To the assessment of the performance of a decoder, the uncertainty of decoding outcome as well as the error rate is crucial. This uncertainty measures how robust the decision made by a decoder is regarding the information inferred from neuronal activity. Our proposed decoder exhibited a significantly low error rate and small uncertainty in the first case study (see Figure 3). However, it generated significantly larger uncertainty than the conventional maximum entropy decoder in the second case study despite its lower error rate (Figure 5). We speculate that such larger uncertainty may be due to model complexity in our decoder. More complex decoding procedure in our model includes uniformly distributed transition probabilities that may in turn equalize prior probabilities of individual stimuli, thus increasing uncertainty of a decoded stimulus. However, it may not be solely the result of model structure because the proposed decoder could also reduce uncertainty in the first case.

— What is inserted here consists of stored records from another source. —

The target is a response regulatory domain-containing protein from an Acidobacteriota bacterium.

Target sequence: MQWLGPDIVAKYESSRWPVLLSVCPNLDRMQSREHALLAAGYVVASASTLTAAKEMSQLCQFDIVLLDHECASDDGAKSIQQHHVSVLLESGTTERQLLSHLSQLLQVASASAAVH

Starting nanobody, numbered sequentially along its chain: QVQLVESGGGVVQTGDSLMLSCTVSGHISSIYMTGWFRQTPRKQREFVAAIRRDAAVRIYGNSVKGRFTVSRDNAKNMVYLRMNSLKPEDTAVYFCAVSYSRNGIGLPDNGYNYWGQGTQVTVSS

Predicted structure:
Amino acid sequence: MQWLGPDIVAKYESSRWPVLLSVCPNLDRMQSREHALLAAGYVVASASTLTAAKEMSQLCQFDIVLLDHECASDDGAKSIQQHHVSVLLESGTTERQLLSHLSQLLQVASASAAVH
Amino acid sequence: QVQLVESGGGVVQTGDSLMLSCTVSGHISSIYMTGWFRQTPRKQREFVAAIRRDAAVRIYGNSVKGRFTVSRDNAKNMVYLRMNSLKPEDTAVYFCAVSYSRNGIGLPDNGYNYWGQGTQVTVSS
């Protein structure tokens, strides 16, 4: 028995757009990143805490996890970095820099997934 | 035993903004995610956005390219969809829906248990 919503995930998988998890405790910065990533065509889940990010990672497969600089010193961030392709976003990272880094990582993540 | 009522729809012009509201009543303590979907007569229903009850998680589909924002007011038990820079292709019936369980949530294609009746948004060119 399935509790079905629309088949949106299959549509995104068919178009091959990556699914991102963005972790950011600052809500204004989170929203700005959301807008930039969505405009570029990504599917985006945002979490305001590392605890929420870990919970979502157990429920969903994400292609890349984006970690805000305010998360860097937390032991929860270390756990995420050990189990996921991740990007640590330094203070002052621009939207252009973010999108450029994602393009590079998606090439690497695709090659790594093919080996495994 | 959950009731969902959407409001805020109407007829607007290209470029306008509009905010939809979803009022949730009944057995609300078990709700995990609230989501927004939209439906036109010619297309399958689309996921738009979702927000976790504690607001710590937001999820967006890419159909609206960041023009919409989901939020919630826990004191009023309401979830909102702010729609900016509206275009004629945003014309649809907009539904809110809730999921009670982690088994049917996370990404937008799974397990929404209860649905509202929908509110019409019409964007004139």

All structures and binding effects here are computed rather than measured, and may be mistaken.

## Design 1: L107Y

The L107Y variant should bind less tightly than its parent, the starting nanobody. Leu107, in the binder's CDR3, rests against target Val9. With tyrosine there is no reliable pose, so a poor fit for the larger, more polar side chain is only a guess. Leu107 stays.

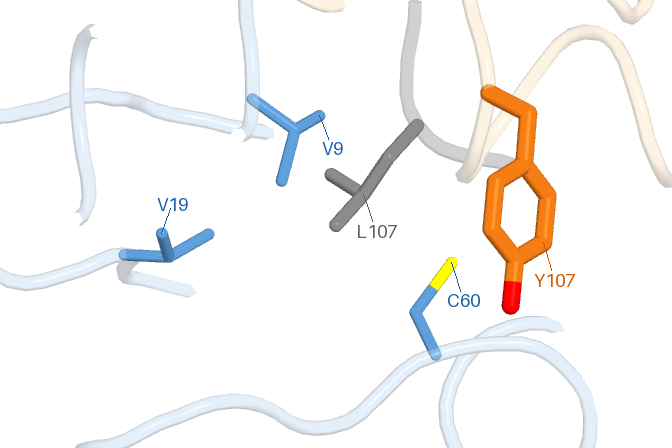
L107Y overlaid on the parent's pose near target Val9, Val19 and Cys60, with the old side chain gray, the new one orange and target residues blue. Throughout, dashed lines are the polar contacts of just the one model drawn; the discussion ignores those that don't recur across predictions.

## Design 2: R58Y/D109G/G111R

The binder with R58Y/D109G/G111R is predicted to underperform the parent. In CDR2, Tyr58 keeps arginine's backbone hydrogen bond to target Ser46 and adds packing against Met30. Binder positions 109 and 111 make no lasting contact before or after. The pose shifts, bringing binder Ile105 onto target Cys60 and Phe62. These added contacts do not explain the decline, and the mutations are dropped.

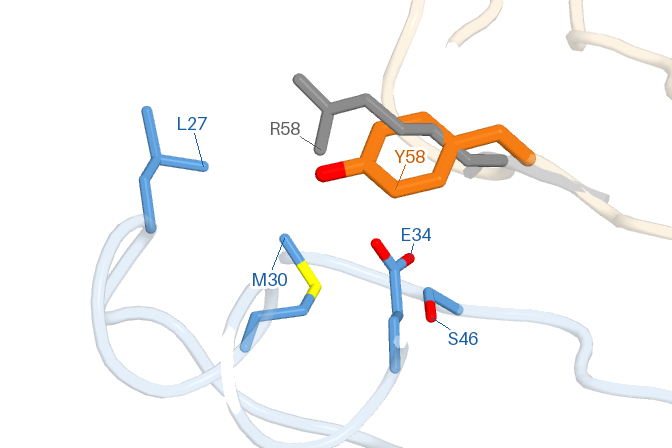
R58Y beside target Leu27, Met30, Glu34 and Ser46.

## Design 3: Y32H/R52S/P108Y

Consequently, we suspect that increased uncertainty in the second case may indicate a particular outcome resulting from specific data properties, which need further investigation in the future.

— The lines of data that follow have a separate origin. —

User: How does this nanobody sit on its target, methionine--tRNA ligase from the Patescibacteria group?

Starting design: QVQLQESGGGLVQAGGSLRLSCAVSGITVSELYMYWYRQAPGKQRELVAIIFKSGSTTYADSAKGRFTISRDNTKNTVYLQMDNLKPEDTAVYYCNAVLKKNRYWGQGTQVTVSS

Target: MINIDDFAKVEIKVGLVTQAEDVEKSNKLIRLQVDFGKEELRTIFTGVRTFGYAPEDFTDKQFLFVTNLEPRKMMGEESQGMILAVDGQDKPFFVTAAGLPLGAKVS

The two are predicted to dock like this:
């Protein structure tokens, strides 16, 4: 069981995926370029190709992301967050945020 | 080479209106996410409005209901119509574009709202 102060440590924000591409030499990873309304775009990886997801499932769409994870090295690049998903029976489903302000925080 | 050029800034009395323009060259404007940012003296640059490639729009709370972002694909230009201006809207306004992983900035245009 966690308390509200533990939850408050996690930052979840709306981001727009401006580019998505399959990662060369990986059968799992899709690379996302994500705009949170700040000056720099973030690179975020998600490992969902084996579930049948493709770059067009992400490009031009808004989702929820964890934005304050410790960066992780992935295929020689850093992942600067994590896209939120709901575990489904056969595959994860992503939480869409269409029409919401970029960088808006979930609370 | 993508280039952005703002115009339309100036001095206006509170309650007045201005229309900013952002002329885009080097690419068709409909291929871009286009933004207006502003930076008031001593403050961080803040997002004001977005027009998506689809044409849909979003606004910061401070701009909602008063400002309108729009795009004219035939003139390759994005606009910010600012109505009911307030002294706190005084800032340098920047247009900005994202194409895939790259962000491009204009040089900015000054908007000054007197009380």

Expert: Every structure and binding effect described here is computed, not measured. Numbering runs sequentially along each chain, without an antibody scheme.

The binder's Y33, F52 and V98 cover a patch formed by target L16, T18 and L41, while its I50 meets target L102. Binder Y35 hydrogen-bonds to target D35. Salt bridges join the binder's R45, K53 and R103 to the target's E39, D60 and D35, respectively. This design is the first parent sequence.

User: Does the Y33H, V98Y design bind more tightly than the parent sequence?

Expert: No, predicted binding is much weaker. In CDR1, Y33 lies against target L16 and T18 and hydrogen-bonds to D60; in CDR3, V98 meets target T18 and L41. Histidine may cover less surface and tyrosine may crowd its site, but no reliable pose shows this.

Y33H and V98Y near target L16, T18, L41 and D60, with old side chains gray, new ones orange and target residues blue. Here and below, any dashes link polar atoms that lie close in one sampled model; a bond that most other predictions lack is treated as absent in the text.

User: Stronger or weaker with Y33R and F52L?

Yet, we also recognize that there is plenty of room to improve in our model. In particular, more rigorous ways of obtaining information about neural dynamics may be necessary. For instance, our method to estimate stabilized states of a neuronal ensemble may be suboptimal to many different real data. Also, we need to apply our decoder to ensemble data from many different brain regions to generalize it further. Finally, continuous efforts to reduce computational loads in the proposed decoder will be required.

4. Conclusions

A number of methods have been continuously developed to decode neuronal ensemble activity. The design of decoding models draws upon the properties of a target brain region, a recording technique, neural signals, and the objectives of decoding. Among them, the maximum entropy decoding method takes into account correlations between neurons as well as firing rates of individual neurons. In particular, it produces good decoding performance when there exist marginal but clear interactions between neurons. However, the current maximum entropy decoder does not capture time-varying characteristics of neuronal ensemble activity, which often deliver essential information about underlying brain functions. Hence, the present study addresses this issue by developing a novel decoder that incorporates dynamical properties of a neuronal ensemble in the model while maintains the key functions of the maximum entropy decoder. We demonstrate that more information can be successfully decoded using the proposed decoder compared to the conventional maximum entropy decoder.

Conflict of Interests

The authors declare that there is no conflict of interests regarding the publication of this paper.

Acknowledgments

This work was partly supported by the Components and Materials Technology Development Program (10043826) funded by the Korean Ministry of Trade, Industry, and Energy (Jinsoo Kim, Sung-Phil Kim) and the Technological Innovation R&D program (S2087577) funded by the Small and Medium Business Administration of Korea (Sung-Phil Kim). Also, Jee Hyun Choi was being supported by the Global Frontier R&D Program funded by the National Research Foundation of Korea Grant (no. 2011-0031525) (Jee Hyun Choi).